Most calorie trackers I tried had the same problem: they looked polished, but the actual logging flow was still clunky.
That is what pushed me to build MetricSync.
A few things I focused on:
• cheaper than CalAI
• more features in the core product instead of upsell walls
• better accuracy from tighter nutrition parsing and clearer corrections
• a 3 day free trial so people can test it before paying
The biggest lesson as a solo founder has been that people do not care about AI in the abstract. They care whether dinner takes 10 seconds to log and whether the numbers are trustworthy.
That forced me to cut a lot of flashy ideas and spend more time on correction loops, food entry cleanup, and making the app feel fast.

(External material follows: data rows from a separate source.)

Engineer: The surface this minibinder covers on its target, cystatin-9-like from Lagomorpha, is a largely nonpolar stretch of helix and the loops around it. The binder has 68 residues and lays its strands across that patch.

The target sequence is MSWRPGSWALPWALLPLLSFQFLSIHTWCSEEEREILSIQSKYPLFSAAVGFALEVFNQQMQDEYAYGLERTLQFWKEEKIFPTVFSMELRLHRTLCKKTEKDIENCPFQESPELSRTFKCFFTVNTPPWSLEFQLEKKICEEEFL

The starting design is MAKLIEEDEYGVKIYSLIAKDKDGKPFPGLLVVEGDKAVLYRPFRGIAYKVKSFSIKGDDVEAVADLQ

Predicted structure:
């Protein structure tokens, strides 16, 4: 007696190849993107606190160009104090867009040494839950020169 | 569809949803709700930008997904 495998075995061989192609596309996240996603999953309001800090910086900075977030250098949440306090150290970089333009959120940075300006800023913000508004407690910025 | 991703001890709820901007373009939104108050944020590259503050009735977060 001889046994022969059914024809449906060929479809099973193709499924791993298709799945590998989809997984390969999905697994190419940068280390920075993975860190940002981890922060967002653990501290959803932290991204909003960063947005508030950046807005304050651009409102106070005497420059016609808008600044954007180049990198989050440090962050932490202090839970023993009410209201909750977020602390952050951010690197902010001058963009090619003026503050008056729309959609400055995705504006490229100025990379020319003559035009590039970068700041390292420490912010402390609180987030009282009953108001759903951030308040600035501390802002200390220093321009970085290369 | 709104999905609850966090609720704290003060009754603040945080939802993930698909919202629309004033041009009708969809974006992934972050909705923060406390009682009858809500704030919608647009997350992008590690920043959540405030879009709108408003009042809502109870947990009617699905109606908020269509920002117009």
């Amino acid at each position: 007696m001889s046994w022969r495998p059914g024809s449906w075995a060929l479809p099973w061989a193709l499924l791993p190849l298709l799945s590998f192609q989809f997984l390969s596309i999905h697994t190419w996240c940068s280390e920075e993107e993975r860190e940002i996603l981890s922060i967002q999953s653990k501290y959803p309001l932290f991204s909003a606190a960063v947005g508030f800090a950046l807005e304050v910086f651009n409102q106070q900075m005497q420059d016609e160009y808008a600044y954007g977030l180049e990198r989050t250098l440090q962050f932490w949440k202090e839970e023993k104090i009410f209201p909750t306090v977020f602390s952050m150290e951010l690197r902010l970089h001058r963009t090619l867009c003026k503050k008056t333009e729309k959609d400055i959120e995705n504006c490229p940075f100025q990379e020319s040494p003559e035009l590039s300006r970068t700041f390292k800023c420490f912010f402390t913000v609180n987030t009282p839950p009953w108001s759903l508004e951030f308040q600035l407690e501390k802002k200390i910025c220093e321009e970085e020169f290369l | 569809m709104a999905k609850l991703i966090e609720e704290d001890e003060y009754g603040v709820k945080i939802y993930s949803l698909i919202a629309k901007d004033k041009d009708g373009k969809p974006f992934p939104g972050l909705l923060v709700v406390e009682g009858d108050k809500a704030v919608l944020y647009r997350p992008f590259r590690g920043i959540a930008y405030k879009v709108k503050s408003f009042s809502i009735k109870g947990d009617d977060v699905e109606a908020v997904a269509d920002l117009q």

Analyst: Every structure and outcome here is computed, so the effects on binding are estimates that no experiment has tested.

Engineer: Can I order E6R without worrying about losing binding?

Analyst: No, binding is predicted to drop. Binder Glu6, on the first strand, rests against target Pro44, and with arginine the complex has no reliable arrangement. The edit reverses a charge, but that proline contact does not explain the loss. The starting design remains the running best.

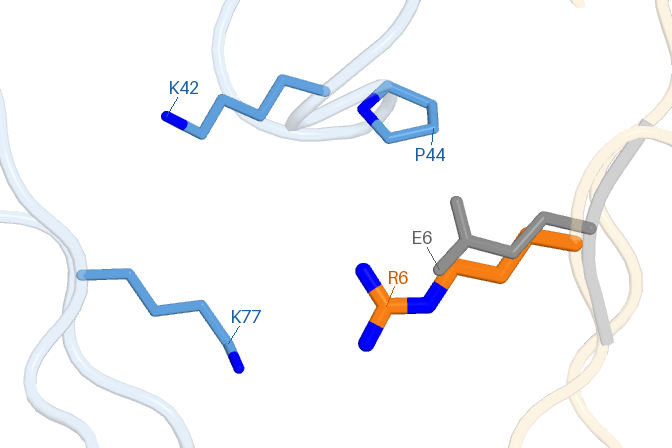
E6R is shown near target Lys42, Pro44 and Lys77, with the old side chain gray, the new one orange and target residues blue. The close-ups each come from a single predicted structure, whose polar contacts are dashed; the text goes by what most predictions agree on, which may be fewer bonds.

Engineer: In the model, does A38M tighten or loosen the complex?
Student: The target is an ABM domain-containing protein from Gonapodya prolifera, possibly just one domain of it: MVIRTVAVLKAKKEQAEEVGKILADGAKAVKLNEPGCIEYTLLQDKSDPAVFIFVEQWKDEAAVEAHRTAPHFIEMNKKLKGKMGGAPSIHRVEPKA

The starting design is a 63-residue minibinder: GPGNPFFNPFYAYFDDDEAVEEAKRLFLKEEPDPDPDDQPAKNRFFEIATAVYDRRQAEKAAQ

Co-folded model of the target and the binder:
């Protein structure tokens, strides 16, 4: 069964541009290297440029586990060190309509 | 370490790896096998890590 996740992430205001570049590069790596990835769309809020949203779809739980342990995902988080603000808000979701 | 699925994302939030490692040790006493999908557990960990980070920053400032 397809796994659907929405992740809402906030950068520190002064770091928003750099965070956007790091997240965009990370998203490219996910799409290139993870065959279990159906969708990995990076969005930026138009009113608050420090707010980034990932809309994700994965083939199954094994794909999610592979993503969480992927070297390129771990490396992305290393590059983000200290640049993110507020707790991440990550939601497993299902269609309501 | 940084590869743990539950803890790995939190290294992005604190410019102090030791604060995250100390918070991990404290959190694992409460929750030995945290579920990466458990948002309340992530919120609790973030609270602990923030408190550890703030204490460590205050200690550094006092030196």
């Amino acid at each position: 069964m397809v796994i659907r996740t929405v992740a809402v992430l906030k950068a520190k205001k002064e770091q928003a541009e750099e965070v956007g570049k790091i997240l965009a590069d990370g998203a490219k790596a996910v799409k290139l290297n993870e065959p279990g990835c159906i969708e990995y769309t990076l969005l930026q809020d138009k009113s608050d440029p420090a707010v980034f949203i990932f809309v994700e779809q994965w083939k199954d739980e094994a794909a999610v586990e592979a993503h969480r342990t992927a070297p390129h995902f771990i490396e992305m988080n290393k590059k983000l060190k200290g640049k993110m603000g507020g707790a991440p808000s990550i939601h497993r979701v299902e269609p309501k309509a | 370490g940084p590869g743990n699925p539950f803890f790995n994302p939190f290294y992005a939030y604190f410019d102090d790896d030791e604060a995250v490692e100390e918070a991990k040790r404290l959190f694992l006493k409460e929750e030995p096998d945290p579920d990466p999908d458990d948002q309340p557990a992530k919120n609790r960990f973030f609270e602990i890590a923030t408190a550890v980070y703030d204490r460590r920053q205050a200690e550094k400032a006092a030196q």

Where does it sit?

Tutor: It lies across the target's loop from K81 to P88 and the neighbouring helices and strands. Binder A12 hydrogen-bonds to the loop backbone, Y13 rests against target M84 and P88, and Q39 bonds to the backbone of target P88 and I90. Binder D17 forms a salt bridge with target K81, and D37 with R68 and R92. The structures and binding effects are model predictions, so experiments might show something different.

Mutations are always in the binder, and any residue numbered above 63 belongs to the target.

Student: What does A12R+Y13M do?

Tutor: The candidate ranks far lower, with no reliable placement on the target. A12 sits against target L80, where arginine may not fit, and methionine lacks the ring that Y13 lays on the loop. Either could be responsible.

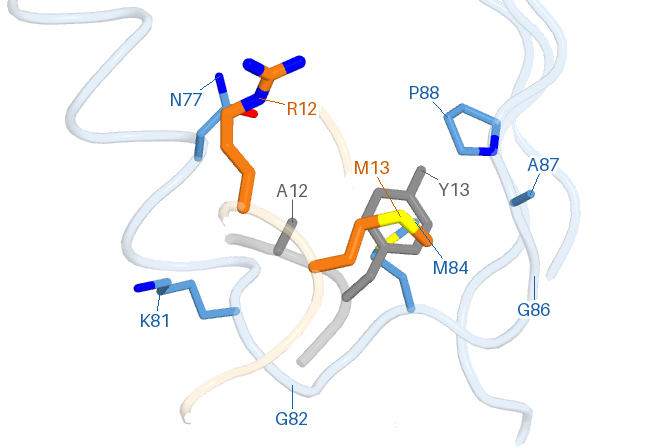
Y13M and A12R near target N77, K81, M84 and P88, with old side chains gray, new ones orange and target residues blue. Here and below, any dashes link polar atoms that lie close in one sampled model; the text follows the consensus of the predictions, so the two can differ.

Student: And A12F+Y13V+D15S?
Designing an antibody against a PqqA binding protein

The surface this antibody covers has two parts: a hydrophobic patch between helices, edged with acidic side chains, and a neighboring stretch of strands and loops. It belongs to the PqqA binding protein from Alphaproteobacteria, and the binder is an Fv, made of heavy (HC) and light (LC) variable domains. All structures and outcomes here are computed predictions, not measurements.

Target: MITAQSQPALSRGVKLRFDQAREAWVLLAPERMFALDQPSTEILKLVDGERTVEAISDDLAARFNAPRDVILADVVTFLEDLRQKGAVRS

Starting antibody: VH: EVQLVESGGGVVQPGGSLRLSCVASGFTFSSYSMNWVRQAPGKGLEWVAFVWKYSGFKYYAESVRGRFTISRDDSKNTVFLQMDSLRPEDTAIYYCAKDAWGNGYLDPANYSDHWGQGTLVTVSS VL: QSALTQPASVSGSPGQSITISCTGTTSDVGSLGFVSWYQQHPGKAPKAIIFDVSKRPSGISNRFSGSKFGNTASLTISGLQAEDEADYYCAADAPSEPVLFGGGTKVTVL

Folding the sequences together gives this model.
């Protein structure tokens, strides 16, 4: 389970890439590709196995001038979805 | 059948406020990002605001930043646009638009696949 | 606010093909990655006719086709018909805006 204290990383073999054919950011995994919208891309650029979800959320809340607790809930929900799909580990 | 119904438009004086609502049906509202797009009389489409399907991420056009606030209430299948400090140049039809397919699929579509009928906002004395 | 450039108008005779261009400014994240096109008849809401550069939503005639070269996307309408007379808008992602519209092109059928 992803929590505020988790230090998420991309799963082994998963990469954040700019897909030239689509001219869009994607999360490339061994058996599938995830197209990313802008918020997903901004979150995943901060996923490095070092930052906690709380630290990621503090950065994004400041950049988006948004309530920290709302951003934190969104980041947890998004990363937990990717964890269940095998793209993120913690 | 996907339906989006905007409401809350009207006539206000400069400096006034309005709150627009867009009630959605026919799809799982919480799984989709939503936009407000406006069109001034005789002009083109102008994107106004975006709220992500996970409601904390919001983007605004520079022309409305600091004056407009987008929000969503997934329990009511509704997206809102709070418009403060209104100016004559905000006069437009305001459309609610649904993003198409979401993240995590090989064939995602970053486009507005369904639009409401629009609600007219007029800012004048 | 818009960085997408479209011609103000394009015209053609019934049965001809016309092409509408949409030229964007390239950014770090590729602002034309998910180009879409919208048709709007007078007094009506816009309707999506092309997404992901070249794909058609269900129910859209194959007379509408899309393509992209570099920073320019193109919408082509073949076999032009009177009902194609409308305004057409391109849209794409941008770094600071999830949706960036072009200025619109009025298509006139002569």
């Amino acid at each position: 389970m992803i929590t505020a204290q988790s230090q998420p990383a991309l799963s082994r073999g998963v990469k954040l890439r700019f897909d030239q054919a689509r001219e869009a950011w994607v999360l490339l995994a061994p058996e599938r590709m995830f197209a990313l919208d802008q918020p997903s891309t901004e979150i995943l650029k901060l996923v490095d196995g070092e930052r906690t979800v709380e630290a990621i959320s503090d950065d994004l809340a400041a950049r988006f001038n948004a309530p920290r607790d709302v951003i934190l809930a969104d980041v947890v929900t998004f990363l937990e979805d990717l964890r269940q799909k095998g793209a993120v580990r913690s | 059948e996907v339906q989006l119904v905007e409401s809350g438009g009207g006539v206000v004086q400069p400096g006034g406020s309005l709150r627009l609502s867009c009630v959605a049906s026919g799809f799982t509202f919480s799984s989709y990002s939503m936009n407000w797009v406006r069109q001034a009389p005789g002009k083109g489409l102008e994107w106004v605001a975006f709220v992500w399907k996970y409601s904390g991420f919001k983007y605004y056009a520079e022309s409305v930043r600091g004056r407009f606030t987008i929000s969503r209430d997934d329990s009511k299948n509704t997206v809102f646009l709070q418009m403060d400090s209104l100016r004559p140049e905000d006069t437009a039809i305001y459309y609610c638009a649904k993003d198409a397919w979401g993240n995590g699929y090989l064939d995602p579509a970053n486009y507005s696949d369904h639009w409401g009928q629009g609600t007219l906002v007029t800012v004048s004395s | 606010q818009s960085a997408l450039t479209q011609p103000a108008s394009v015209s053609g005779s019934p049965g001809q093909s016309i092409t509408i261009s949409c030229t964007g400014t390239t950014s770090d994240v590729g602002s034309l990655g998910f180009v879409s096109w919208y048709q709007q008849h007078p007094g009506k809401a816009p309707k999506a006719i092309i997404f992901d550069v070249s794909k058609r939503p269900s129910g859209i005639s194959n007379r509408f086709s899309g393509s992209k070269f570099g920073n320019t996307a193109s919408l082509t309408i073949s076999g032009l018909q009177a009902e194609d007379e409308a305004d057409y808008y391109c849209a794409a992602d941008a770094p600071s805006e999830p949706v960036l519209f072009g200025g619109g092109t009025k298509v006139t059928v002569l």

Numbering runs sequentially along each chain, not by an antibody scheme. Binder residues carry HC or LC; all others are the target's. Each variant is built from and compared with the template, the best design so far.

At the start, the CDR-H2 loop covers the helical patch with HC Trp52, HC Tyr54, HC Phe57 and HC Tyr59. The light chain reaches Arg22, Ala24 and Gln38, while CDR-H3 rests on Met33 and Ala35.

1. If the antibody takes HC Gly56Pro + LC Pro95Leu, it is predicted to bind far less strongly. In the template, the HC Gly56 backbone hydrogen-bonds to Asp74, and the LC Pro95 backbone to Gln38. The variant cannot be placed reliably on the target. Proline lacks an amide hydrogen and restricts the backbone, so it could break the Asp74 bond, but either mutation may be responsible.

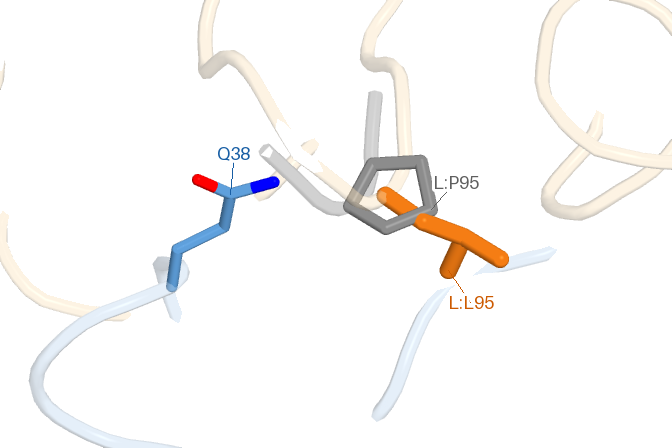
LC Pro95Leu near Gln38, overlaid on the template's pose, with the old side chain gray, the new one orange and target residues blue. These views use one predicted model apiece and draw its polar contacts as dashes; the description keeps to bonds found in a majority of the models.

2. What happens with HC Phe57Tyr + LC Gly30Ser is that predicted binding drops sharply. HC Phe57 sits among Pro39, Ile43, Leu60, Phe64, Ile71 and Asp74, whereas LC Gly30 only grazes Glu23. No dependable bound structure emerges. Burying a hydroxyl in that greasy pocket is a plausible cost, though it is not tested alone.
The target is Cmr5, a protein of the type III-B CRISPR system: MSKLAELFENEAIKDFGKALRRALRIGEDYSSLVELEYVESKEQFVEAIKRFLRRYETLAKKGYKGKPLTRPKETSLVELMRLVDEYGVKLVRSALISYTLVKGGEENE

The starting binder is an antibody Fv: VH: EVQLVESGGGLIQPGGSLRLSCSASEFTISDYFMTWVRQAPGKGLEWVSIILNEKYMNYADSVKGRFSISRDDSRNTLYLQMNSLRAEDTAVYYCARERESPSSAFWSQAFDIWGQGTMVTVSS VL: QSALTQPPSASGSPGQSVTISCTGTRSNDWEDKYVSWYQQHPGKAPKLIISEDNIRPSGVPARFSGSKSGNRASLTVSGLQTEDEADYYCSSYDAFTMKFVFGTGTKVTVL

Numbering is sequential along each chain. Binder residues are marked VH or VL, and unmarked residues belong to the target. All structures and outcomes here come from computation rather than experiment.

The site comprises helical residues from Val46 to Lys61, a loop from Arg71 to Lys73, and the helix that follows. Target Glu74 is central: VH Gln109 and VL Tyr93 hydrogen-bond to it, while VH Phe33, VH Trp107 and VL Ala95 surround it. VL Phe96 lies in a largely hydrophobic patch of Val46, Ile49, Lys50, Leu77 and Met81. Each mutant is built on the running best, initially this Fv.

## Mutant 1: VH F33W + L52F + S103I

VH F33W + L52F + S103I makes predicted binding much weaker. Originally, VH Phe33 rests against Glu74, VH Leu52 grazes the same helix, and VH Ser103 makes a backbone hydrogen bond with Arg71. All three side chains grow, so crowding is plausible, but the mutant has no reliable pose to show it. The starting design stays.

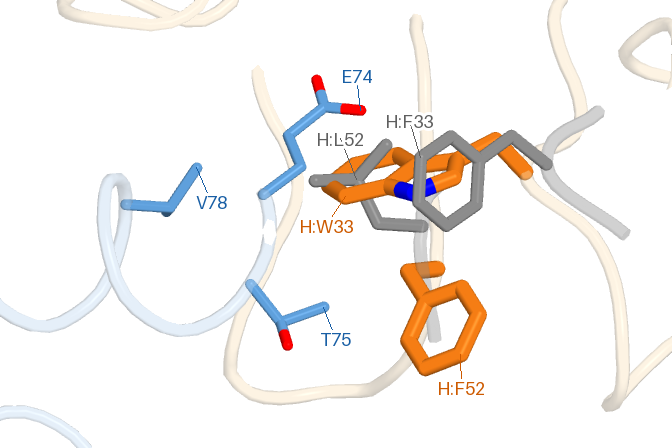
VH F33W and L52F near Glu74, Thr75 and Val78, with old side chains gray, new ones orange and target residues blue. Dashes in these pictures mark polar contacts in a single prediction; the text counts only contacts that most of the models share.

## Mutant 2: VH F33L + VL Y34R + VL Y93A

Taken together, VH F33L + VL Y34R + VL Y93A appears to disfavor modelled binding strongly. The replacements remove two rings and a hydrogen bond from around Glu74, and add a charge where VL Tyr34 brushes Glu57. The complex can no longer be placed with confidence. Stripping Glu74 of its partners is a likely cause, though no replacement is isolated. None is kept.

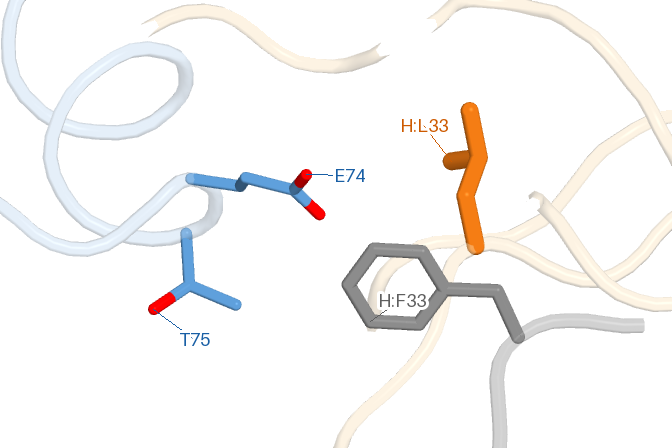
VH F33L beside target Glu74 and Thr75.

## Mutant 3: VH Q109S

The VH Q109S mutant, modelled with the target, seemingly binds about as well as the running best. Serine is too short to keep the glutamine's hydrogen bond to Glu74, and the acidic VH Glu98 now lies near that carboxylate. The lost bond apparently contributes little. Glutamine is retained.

If you are building in consumer AI, I think this is the bar now:
better outcomes, lower friction, and a reason to switch today.
MetricSync is still early, but that is the product thesis.
Would love to hear how other founders think about accuracy vs convenience in habit apps.
That’s a great observation.
A lot of these tools focus on features or accuracy, but the real friction is in the moment of logging itself.
Even small decisions during input (what to select, how to correct, what’s “good enough”) add up and slow everything down.
The apps that feel fast usually reduce that decision load, not just the number of steps.
Curious how you approached that part in your flow.